Harry Roper

Personal information
- Full name: Harry Roper
- Date of birth: 13 April 1910
- Place of birth: Romiley, England
- Date of death: 16 April 1983 (aged 73)
- Height: 5 ft 10 in (1.78 m)
- Position(s): Inside forward

Senior career*
- Years: Team / Apps / (Gls)
- 1929–1935: Leeds United / 18 / (3)
- 1935–1937: Cardiff City / 31 / (2)
- 1937–1938: Stockport County / 0 / (0)

= Harry Roper =

English footballer

Harry Roper (13 April 1910 – 16 April 1983) was an English professional footballer. During his career, he made 49 appearances in the Football League in spells with Leeds United and Cardiff City.

==Career==
Roper had been working in a warehouse as a clark while playing amateur football for New Mills when he was signed by Leeds United in August 1929. He was forced to wait three years before making his professional debut on 29 August 1932 against Blackpool. Despite scoring, Roper did not feature for the club again during the 1932–33 season. The following season, he enjoyed an extended run in the first team before losing his place to Joe Firth.
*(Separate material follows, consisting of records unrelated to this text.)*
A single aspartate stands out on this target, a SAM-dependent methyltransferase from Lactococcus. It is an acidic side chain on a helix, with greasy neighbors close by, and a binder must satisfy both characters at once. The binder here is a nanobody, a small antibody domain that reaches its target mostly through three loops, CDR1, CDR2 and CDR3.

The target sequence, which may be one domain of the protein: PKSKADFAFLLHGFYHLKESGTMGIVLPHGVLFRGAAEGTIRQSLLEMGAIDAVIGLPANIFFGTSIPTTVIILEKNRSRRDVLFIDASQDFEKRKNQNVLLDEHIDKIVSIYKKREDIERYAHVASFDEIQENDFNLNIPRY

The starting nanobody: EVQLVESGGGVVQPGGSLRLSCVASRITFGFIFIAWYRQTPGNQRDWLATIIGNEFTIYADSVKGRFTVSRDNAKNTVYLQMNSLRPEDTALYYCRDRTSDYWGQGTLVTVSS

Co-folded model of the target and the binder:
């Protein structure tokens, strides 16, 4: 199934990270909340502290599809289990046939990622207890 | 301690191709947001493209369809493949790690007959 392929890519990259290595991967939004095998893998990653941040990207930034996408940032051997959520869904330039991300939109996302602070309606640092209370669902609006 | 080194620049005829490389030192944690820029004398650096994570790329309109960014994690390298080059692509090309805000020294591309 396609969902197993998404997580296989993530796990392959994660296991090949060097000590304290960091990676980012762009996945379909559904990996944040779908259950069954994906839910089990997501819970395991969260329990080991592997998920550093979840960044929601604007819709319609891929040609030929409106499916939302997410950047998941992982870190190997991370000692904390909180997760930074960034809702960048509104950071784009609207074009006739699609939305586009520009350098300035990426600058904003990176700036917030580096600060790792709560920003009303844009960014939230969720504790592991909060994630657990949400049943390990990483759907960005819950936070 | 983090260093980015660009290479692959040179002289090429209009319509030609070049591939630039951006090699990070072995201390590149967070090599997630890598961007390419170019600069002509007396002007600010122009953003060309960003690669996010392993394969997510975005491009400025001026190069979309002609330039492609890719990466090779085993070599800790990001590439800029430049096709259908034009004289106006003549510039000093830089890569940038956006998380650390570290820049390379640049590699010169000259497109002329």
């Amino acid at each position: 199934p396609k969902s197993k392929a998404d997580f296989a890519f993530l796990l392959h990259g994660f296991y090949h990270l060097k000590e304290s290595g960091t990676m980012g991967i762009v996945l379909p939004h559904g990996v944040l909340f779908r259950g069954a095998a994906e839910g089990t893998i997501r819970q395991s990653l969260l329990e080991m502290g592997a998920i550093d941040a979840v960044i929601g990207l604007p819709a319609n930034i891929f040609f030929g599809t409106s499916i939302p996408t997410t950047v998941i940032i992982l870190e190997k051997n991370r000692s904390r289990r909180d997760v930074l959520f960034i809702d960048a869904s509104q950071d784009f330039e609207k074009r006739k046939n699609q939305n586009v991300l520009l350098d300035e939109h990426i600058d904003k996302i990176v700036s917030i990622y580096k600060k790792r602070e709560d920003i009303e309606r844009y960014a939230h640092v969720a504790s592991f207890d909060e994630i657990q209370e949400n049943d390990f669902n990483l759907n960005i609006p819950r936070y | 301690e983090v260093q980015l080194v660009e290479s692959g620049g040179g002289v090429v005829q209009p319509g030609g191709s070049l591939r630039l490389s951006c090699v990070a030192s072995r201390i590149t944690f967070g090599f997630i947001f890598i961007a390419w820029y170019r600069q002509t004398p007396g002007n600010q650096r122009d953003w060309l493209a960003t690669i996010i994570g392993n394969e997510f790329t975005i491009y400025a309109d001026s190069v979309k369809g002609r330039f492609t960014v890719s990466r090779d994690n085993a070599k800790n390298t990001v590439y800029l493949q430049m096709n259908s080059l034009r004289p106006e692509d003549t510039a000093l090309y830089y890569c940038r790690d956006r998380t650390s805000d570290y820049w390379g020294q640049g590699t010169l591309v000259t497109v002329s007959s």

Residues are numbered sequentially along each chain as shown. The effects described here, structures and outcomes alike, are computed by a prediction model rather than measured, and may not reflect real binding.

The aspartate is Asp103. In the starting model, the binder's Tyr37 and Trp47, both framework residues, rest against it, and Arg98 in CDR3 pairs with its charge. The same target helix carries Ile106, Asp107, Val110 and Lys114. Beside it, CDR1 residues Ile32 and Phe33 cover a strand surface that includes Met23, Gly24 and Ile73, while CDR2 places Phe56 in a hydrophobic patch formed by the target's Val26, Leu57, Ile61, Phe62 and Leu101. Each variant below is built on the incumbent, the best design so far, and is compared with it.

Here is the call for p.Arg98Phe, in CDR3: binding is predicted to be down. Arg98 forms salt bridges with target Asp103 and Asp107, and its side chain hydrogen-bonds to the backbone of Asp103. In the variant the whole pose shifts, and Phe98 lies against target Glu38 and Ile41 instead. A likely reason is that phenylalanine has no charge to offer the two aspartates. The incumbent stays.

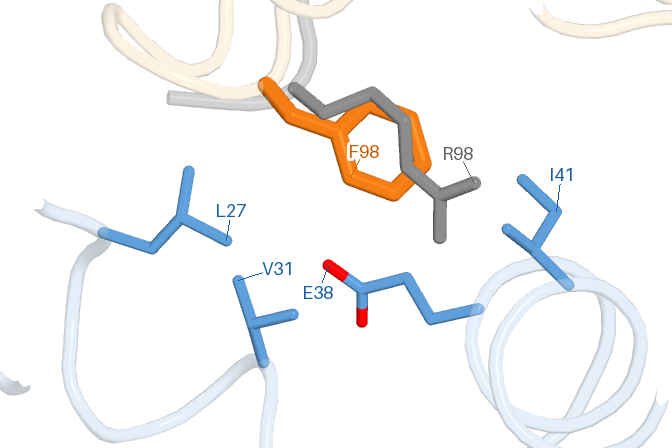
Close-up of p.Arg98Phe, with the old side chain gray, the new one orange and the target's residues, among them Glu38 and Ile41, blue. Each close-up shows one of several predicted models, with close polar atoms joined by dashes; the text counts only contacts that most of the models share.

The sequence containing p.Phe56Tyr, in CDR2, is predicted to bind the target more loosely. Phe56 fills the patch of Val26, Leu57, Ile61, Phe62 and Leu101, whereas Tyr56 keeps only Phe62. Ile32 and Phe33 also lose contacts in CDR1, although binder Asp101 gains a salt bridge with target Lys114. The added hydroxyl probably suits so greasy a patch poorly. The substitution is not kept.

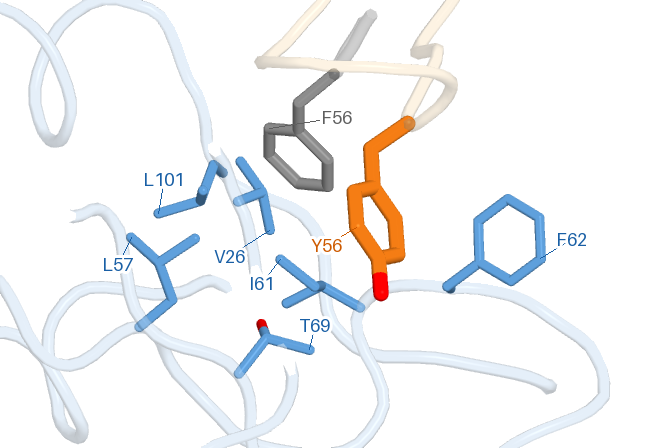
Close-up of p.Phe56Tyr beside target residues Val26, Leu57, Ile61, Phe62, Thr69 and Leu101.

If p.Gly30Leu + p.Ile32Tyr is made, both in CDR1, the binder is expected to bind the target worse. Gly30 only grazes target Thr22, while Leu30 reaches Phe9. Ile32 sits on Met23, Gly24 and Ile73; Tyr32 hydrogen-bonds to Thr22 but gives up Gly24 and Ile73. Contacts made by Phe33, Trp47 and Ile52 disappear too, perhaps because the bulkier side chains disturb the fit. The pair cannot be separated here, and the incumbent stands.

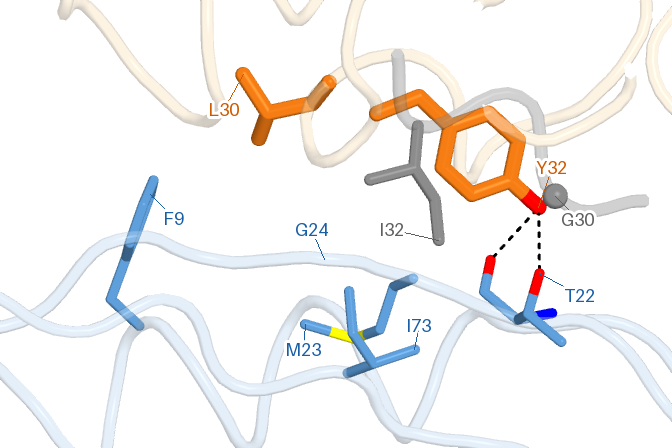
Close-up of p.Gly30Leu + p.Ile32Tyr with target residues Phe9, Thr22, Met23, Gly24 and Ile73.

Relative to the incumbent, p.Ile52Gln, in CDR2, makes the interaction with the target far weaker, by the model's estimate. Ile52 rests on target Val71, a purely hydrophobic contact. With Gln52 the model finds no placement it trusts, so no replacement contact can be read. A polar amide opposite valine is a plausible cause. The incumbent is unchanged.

Unable to regain his place and struggling with a cartilage injury, he left Leeds in May 1935 to join Third Division South side Cardiff City. He made his debut on the opening day of the 1935–36 season in a 3–2 defeat to Crystal Palace, scoring his first goal in his third appearance during a 3–2 defeat to Reading. Having played as an inside forward during the first half of the season, he switched to half back for the remainder and shared playing duties with Harold Smith. He finished the season with 29 appearances in all competitions but was rarely used the following year, making only four appearances in 1936–37, before joining Stockport County in October 1937. However, he was plagued by knee injuries and never appeared for the club's first team.